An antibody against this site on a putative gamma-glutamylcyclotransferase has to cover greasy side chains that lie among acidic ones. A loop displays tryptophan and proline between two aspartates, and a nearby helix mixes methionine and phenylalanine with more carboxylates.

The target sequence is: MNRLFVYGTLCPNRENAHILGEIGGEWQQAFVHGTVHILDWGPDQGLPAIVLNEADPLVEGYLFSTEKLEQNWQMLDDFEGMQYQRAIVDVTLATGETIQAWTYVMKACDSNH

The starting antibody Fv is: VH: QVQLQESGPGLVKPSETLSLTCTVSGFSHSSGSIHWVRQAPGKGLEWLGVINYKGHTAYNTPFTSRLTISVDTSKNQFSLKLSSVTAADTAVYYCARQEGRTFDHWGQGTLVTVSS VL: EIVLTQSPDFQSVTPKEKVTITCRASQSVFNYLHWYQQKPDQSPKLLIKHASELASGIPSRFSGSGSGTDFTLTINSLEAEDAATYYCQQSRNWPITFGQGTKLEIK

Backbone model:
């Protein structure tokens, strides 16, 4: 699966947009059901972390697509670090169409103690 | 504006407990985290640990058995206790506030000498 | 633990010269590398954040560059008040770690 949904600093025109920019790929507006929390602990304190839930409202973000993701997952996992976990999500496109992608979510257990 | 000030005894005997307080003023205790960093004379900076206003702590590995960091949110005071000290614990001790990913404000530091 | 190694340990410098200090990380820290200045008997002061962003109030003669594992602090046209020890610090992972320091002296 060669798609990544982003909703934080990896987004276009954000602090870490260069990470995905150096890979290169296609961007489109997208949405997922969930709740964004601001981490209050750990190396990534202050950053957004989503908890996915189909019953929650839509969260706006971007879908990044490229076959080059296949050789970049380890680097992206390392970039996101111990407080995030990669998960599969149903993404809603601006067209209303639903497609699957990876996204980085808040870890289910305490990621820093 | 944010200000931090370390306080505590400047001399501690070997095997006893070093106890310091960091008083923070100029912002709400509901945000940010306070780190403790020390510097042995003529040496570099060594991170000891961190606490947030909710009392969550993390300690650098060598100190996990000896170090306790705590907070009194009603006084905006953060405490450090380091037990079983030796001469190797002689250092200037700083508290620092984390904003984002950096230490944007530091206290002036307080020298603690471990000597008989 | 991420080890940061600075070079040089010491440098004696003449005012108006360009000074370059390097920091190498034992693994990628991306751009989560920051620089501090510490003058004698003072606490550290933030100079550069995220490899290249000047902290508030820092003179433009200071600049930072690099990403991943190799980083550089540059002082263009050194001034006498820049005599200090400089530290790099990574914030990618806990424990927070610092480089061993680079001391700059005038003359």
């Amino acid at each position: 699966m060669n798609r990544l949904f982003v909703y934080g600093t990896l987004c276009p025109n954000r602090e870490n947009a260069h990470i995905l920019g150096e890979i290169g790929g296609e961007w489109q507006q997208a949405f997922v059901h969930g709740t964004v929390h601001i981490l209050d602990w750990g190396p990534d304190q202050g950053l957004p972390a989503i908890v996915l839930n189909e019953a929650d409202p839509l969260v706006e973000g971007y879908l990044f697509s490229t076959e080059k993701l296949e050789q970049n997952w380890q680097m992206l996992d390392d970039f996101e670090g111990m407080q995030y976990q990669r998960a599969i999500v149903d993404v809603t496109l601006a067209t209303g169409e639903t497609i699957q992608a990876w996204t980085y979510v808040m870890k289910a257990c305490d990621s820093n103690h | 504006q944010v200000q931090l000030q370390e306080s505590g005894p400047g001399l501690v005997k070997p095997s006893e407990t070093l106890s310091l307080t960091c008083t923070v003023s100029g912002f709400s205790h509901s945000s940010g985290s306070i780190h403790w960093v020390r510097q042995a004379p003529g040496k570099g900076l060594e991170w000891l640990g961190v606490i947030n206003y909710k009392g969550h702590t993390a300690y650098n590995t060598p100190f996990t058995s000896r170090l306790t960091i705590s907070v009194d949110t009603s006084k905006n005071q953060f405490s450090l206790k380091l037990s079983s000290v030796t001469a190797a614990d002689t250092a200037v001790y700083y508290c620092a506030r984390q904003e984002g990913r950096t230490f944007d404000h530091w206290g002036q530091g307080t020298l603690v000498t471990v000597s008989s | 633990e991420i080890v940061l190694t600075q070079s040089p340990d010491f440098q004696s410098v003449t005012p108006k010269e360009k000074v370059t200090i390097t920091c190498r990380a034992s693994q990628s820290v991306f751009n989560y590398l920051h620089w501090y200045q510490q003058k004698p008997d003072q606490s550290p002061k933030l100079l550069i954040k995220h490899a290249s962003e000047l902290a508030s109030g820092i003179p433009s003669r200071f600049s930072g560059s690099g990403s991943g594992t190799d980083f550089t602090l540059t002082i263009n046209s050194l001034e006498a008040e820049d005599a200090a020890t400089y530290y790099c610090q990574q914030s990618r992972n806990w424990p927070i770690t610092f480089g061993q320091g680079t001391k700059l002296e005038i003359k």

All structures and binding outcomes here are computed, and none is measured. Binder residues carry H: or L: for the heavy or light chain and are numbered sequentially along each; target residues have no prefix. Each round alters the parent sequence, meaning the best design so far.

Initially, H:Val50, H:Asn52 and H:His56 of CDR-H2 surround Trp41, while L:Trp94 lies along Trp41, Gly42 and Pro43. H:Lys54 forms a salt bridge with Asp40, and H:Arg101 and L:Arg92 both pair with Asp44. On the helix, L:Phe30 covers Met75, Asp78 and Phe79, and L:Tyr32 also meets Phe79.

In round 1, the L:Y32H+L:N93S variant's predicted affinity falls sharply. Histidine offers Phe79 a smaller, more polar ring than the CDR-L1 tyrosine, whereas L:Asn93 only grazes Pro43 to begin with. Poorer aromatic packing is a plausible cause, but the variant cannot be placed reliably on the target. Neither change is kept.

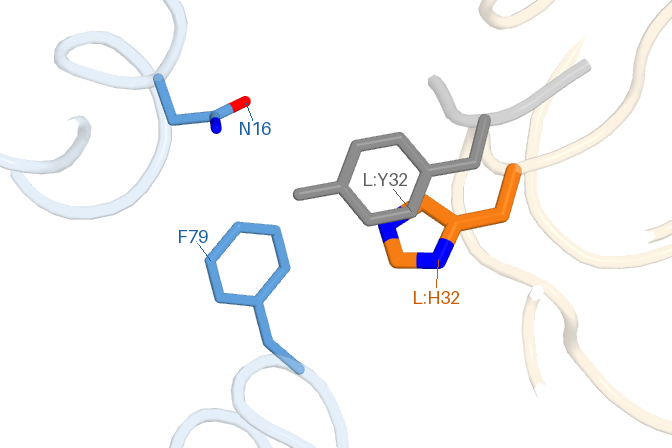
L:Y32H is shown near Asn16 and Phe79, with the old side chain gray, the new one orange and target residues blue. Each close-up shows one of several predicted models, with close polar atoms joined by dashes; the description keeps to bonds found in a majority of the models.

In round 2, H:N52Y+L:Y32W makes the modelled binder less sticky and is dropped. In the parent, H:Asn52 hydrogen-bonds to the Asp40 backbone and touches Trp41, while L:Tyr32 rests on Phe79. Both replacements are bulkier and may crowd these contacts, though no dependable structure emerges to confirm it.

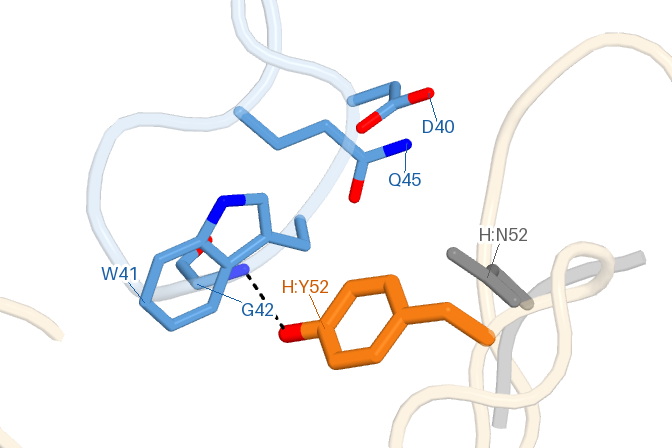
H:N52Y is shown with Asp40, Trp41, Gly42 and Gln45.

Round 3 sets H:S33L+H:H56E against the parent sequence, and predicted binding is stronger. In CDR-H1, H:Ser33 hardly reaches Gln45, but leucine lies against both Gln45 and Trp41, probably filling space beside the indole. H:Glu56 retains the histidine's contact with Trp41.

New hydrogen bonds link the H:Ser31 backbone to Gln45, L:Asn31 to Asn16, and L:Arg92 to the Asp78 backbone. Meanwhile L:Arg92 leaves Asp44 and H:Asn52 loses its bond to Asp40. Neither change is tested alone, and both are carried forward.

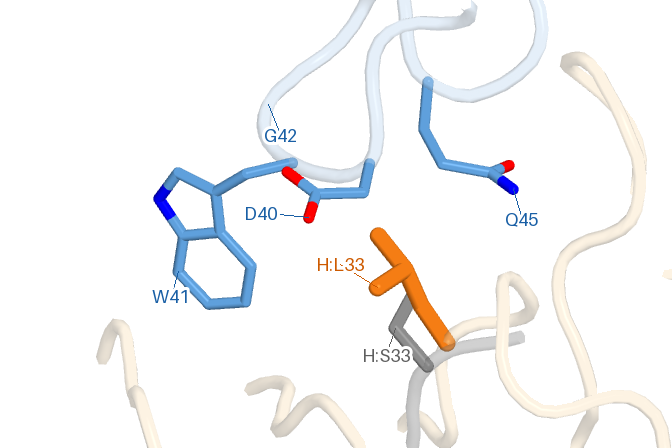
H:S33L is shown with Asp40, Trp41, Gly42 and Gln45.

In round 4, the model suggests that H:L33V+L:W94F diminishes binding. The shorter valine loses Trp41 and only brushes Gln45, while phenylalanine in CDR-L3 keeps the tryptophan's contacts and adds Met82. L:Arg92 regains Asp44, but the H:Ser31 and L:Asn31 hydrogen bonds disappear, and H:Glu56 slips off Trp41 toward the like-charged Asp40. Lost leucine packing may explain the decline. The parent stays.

◆ ◆ ◆ ◆

**What to do:** Repeat all the records above exactly, leaving out any pictures.

**Result:**
An antibody against this site on a putative gamma-glutamylcyclotransferase has to cover greasy side chains that lie among acidic ones. A loop displays tryptophan and proline between two aspartates, and a nearby helix mixes methionine and phenylalanine with more carboxylates.

The target sequence is: MNRLFVYGTLCPNRENAHILGEIGGEWQQAFVHGTVHILDWGPDQGLPAIVLNEADPLVEGYLFSTEKLEQNWQMLDDFEGMQYQRAIVDVTLATGETIQAWTYVMKACDSNH

The starting antibody Fv is: VH: QVQLQESGPGLVKPSETLSLTCTVSGFSHSSGSIHWVRQAPGKGLEWLGVINYKGHTAYNTPFTSRLTISVDTSKNQFSLKLSSVTAADTAVYYCARQEGRTFDHWGQGTLVTVSS VL: EIVLTQSPDFQSVTPKEKVTITCRASQSVFNYLHWYQQKPDQSPKLLIKHASELASGIPSRFSGSGSGTDFTLTINSLEAEDAATYYCQQSRNWPITFGQGTKLEIK

Backbone model:
């Protein structure tokens, strides 16, 4: 699966947009059901972390697509670090169409103690 | 504006407990985290640990058995206790506030000498 | 633990010269590398954040560059008040770690 949904600093025109920019790929507006929390602990304190839930409202973000993701997952996992976990999500496109992608979510257990 | 000030005894005997307080003023205790960093004379900076206003702590590995960091949110005071000290614990001790990913404000530091 | 190694340990410098200090990380820290200045008997002061962003109030003669594992602090046209020890610090992972320091002296 060669798609990544982003909703934080990896987004276009954000602090870490260069990470995905150096890979290169296609961007489109997208949405997922969930709740964004601001981490209050750990190396990534202050950053957004989503908890996915189909019953929650839509969260706006971007879908990044490229076959080059296949050789970049380890680097992206390392970039996101111990407080995030990669998960599969149903993404809603601006067209209303639903497609699957990876996204980085808040870890289910305490990621820093 | 944010200000931090370390306080505590400047001399501690070997095997006893070093106890310091960091008083923070100029912002709400509901945000940010306070780190403790020390510097042995003529040496570099060594991170000891961190606490947030909710009392969550993390300690650098060598100190996990000896170090306790705590907070009194009603006084905006953060405490450090380091037990079983030796001469190797002689250092200037700083508290620092984390904003984002950096230490944007530091206290002036307080020298603690471990000597008989 | 991420080890940061600075070079040089010491440098004696003449005012108006360009000074370059390097920091190498034992693994990628991306751009989560920051620089501090510490003058004698003072606490550290933030100079550069995220490899290249000047902290508030820092003179433009200071600049930072690099990403991943190799980083550089540059002082263009050194001034006498820049005599200090400089530290790099990574914030990618806990424990927070610092480089061993680079001391700059005038003359």
């Amino acid at each position: 699966m060669n798609r990544l949904f982003v909703y934080g600093t990896l987004c276009p025109n954000r602090e870490n947009a260069h990470i995905l920019g150096e890979i290169g790929g296609e961007w489109q507006q997208a949405f997922v059901h969930g709740t964004v929390h601001i981490l209050d602990w750990g190396p990534d304190q202050g950053l957004p972390a989503i908890v996915l839930n189909e019953a929650d409202p839509l969260v706006e973000g971007y879908l990044f697509s490229t076959e080059k993701l296949e050789q970049n997952w380890q680097m992206l996992d390392d970039f996101e670090g111990m407080q995030y976990q990669r998960a599969i999500v149903d993404v809603t496109l601006a067209t209303g169409e639903t497609i699957q992608a990876w996204t980085y979510v808040m870890k289910a257990c305490d990621s820093n103690h | 504006q944010v200000q931090l000030q370390e306080s505590g005894p400047g001399l501690v005997k070997p095997s006893e407990t070093l106890s310091l307080t960091c008083t923070v003023s100029g912002f709400s205790h509901s945000s940010g985290s306070i780190h403790w960093v020390r510097q042995a004379p003529g040496k570099g900076l060594e991170w000891l640990g961190v606490i947030n206003y909710k009392g969550h702590t993390a300690y650098n590995t060598p100190f996990t058995s000896r170090l306790t960091i705590s907070v009194d949110t009603s006084k905006n005071q953060f405490s450090l206790k380091l037990s079983s000290v030796t001469a190797a614990d002689t250092a200037v001790y700083y508290c620092a506030r984390q904003e984002g990913r950096t230490f944007d404000h530091w206290g002036q530091g307080t020298l603690v000498t471990v000597s008989s | 633990e991420i080890v940061l190694t600075q070079s040089p340990d010491f440098q004696s410098v003449t005012p108006k010269e360009k000074v370059t200090i390097t920091c190498r990380a034992s693994q990628s820290v991306f751009n989560y590398l920051h620089w501090y200045q510490q003058k004698p008997d003072q606490s550290p002061k933030l100079l550069i954040k995220h490899a290249s962003e000047l902290a508030s109030g820092i003179p433009s003669r200071f600049s930072g560059s690099g990403s991943g594992t190799d980083f550089t602090l540059t002082i263009n046209s050194l001034e006498a008040e820049d005599a200090a020890t400089y530290y790099c610090q990574q914030s990618r992972n806990w424990p927070i770690t610092f480089g061993q320091g680079t001391k700059l002296e005038i003359k």

All structures and binding outcomes here are computed, and none is measured. Binder residues carry H: or L: for the heavy or light chain and are numbered sequentially along each; target residues have no prefix. Each round alters the parent sequence, meaning the best design so far.

Initially, H:Val50, H:Asn52 and H:His56 of CDR-H2 surround Trp41, while L:Trp94 lies along Trp41, Gly42 and Pro43. H:Lys54 forms a salt bridge with Asp40, and H:Arg101 and L:Arg92 both pair with Asp44. On the helix, L:Phe30 covers Met75, Asp78 and Phe79, and L:Tyr32 also meets Phe79.

In round 1, the L:Y32H+L:N93S variant's predicted affinity falls sharply. Histidine offers Phe79 a smaller, more polar ring than the CDR-L1 tyrosine, whereas L:Asn93 only grazes Pro43 to begin with. Poorer aromatic packing is a plausible cause, but the variant cannot be placed reliably on the target. Neither change is kept.

L:Y32H is shown near Asn16 and Phe79, with the old side chain gray, the new one orange and target residues blue. Each close-up shows one of several predicted models, with close polar atoms joined by dashes; the description keeps to bonds found in a majority of the models.

In round 2, H:N52Y+L:Y32W makes the modelled binder less sticky and is dropped. In the parent, H:Asn52 hydrogen-bonds to the Asp40 backbone and touches Trp41, while L:Tyr32 rests on Phe79. Both replacements are bulkier and may crowd these contacts, though no dependable structure emerges to confirm it.

H:N52Y is shown with Asp40, Trp41, Gly42 and Gln45.

Round 3 sets H:S33L+H:H56E against the parent sequence, and predicted binding is stronger. In CDR-H1, H:Ser33 hardly reaches Gln45, but leucine lies against both Gln45 and Trp41, probably filling space beside the indole. H:Glu56 retains the histidine's contact with Trp41.

New hydrogen bonds link the H:Ser31 backbone to Gln45, L:Asn31 to Asn16, and L:Arg92 to the Asp78 backbone. Meanwhile L:Arg92 leaves Asp44 and H:Asn52 loses its bond to Asp40. Neither change is tested alone, and both are carried forward.

H:S33L is shown with Asp40, Trp41, Gly42 and Gln45.

In round 4, the model suggests that H:L33V+L:W94F diminishes binding. The shorter valine loses Trp41 and only brushes Gln45, while phenylalanine in CDR-L3 keeps the tryptophan's contacts and adds Met82. L:Arg92 regains Asp44, but the H:Ser31 and L:Asn31 hydrogen bonds disappear, and H:Glu56 slips off Trp41 toward the like-charged Asp40. Lost leucine packing may explain the decline. The parent stays.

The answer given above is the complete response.